━━━━━ Supplied data ━━━━━
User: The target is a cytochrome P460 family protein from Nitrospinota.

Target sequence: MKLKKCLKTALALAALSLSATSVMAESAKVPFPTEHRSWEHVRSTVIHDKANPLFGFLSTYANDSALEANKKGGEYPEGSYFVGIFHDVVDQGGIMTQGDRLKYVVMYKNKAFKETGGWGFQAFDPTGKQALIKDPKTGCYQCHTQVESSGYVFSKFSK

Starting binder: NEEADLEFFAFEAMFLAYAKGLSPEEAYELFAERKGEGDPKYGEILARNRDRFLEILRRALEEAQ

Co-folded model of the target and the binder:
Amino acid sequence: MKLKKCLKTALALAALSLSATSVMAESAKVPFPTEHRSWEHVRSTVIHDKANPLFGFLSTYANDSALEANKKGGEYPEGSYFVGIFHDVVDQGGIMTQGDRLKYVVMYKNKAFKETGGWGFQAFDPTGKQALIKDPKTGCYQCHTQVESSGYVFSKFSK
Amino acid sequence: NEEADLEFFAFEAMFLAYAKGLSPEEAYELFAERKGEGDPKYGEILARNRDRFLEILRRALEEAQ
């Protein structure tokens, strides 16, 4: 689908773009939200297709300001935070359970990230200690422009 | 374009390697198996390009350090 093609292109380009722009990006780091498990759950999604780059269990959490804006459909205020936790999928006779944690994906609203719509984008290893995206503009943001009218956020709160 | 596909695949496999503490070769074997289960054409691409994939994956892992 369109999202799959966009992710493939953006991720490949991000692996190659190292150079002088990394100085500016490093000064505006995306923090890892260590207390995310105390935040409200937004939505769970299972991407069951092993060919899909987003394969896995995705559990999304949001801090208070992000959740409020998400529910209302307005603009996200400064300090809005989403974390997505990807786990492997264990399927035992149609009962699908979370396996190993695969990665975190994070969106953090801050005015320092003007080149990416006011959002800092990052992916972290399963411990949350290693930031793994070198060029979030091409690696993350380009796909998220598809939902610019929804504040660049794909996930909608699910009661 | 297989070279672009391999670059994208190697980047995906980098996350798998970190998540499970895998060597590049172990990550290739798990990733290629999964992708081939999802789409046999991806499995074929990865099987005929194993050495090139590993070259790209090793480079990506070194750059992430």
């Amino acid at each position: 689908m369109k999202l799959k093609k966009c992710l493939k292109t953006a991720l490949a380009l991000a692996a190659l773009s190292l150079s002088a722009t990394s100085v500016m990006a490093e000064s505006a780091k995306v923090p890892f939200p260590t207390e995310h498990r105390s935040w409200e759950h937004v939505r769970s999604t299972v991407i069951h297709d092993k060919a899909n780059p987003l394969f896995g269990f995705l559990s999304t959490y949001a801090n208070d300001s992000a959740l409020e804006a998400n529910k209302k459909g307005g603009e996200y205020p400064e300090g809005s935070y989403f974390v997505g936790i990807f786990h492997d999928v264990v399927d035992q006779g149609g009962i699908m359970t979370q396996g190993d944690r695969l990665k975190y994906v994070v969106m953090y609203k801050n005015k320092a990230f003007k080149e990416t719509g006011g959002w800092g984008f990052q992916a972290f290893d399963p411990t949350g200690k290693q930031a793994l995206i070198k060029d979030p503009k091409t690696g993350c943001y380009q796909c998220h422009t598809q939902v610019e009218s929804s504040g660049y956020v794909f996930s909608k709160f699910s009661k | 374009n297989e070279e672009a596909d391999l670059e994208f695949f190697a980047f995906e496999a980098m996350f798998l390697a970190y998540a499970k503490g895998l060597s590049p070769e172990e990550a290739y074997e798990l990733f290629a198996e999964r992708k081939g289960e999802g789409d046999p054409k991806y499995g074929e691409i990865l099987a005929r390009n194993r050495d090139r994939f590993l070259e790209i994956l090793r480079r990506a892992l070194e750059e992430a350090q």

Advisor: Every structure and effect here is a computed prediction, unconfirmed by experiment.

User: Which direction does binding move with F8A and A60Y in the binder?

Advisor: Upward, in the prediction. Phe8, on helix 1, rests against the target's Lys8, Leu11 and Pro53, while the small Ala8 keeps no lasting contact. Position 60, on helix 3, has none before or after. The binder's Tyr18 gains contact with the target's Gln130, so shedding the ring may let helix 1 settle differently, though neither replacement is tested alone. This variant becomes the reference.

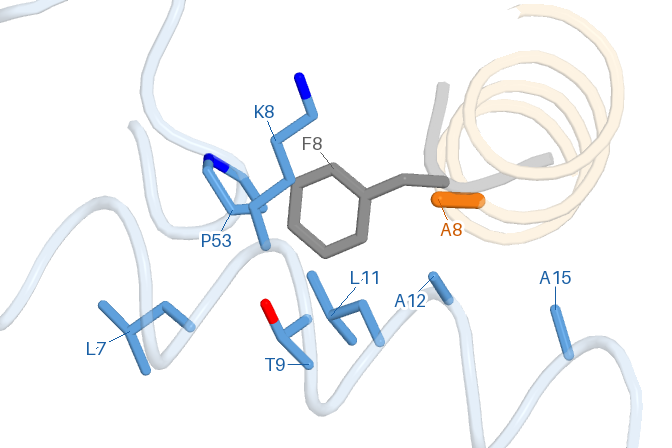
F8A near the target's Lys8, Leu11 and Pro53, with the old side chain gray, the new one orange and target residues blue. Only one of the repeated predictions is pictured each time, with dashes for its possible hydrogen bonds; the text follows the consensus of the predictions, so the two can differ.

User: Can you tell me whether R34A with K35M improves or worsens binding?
━━━━━
Problem description -
An exact reprint of the records above is required, with all pictures left out.

Written answer -
User: The target is a cytochrome P460 family protein from Nitrospinota.

Target sequence: MKLKKCLKTALALAALSLSATSVMAESAKVPFPTEHRSWEHVRSTVIHDKANPLFGFLSTYANDSALEANKKGGEYPEGSYFVGIFHDVVDQGGIMTQGDRLKYVVMYKNKAFKETGGWGFQAFDPTGKQALIKDPKTGCYQCHTQVESSGYVFSKFSK

Starting binder: NEEADLEFFAFEAMFLAYAKGLSPEEAYELFAERKGEGDPKYGEILARNRDRFLEILRRALEEAQ

Co-folded model of the target and the binder:
Amino acid sequence: MKLKKCLKTALALAALSLSATSVMAESAKVPFPTEHRSWEHVRSTVIHDKANPLFGFLSTYANDSALEANKKGGEYPEGSYFVGIFHDVVDQGGIMTQGDRLKYVVMYKNKAFKETGGWGFQAFDPTGKQALIKDPKTGCYQCHTQVESSGYVFSKFSK
Amino acid sequence: NEEADLEFFAFEAMFLAYAKGLSPEEAYELFAERKGEGDPKYGEILARNRDRFLEILRRALEEAQ
């Protein structure tokens, strides 16, 4: 689908773009939200297709300001935070359970990230200690422009 | 374009390697198996390009350090 093609292109380009722009990006780091498990759950999604780059269990959490804006459909205020936790999928006779944690994906609203719509984008290893995206503009943001009218956020709160 | 596909695949496999503490070769074997289960054409691409994939994956892992 369109999202799959966009992710493939953006991720490949991000692996190659190292150079002088990394100085500016490093000064505006995306923090890892260590207390995310105390935040409200937004939505769970299972991407069951092993060919899909987003394969896995995705559990999304949001801090208070992000959740409020998400529910209302307005603009996200400064300090809005989403974390997505990807786990492997264990399927035992149609009962699908979370396996190993695969990665975190994070969106953090801050005015320092003007080149990416006011959002800092990052992916972290399963411990949350290693930031793994070198060029979030091409690696993350380009796909998220598809939902610019929804504040660049794909996930909608699910009661 | 297989070279672009391999670059994208190697980047995906980098996350798998970190998540499970895998060597590049172990990550290739798990990733290629999964992708081939999802789409046999991806499995074929990865099987005929194993050495090139590993070259790209090793480079990506070194750059992430």
């Amino acid at each position: 689908m369109k999202l799959k093609k966009c992710l493939k292109t953006a991720l490949a380009l991000a692996a190659l773009s190292l150079s002088a722009t990394s100085v500016m990006a490093e000064s505006a780091k995306v923090p890892f939200p260590t207390e995310h498990r105390s935040w409200e759950h937004v939505r769970s999604t299972v991407i069951h297709d092993k060919a899909n780059p987003l394969f896995g269990f995705l559990s999304t959490y949001a801090n208070d300001s992000a959740l409020e804006a998400n529910k209302k459909g307005g603009e996200y205020p400064e300090g809005s935070y989403f974390v997505g936790i990807f786990h492997d999928v264990v399927d035992q006779g149609g009962i699908m359970t979370q396996g190993d944690r695969l990665k975190y994906v994070v969106m953090y609203k801050n005015k320092a990230f003007k080149e990416t719509g006011g959002w800092g984008f990052q992916a972290f290893d399963p411990t949350g200690k290693q930031a793994l995206i070198k060029d979030p503009k091409t690696g993350c943001y380009q796909c998220h422009t598809q939902v610019e009218s929804s504040g660049y956020v794909f996930s909608k709160f699910s009661k | 374009n297989e070279e672009a596909d391999l670059e994208f695949f190697a980047f995906e496999a980098m996350f798998l390697a970190y998540a499970k503490g895998l060597s590049p070769e172990e990550a290739y074997e798990l990733f290629a198996e999964r992708k081939g289960e999802g789409d046999p054409k991806y499995g074929e691409i990865l099987a005929r390009n194993r050495d090139r994939f590993l070259e790209i994956l090793r480079r990506a892992l070194e750059e992430a350090q």

Advisor: Every structure and effect here is a computed prediction, unconfirmed by experiment.

User: Which direction does binding move with F8A and A60Y in the binder?

Advisor: Upward, in the prediction. Phe8, on helix 1, rests against the target's Lys8, Leu11 and Pro53, while the small Ala8 keeps no lasting contact. Position 60, on helix 3, has none before or after. The binder's Tyr18 gains contact with the target's Gln130, so shedding the ring may let helix 1 settle differently, though neither replacement is tested alone. This variant becomes the reference.

F8A near the target's Lys8, Leu11 and Pro53, with the old side chain gray, the new one orange and target residues blue. Only one of the repeated predictions is pictured each time, with dashes for its possible hydrogen bonds; the text follows the consensus of the predictions, so the two can differ.

User: Can you tell me whether R34A with K35M improves or worsens binding?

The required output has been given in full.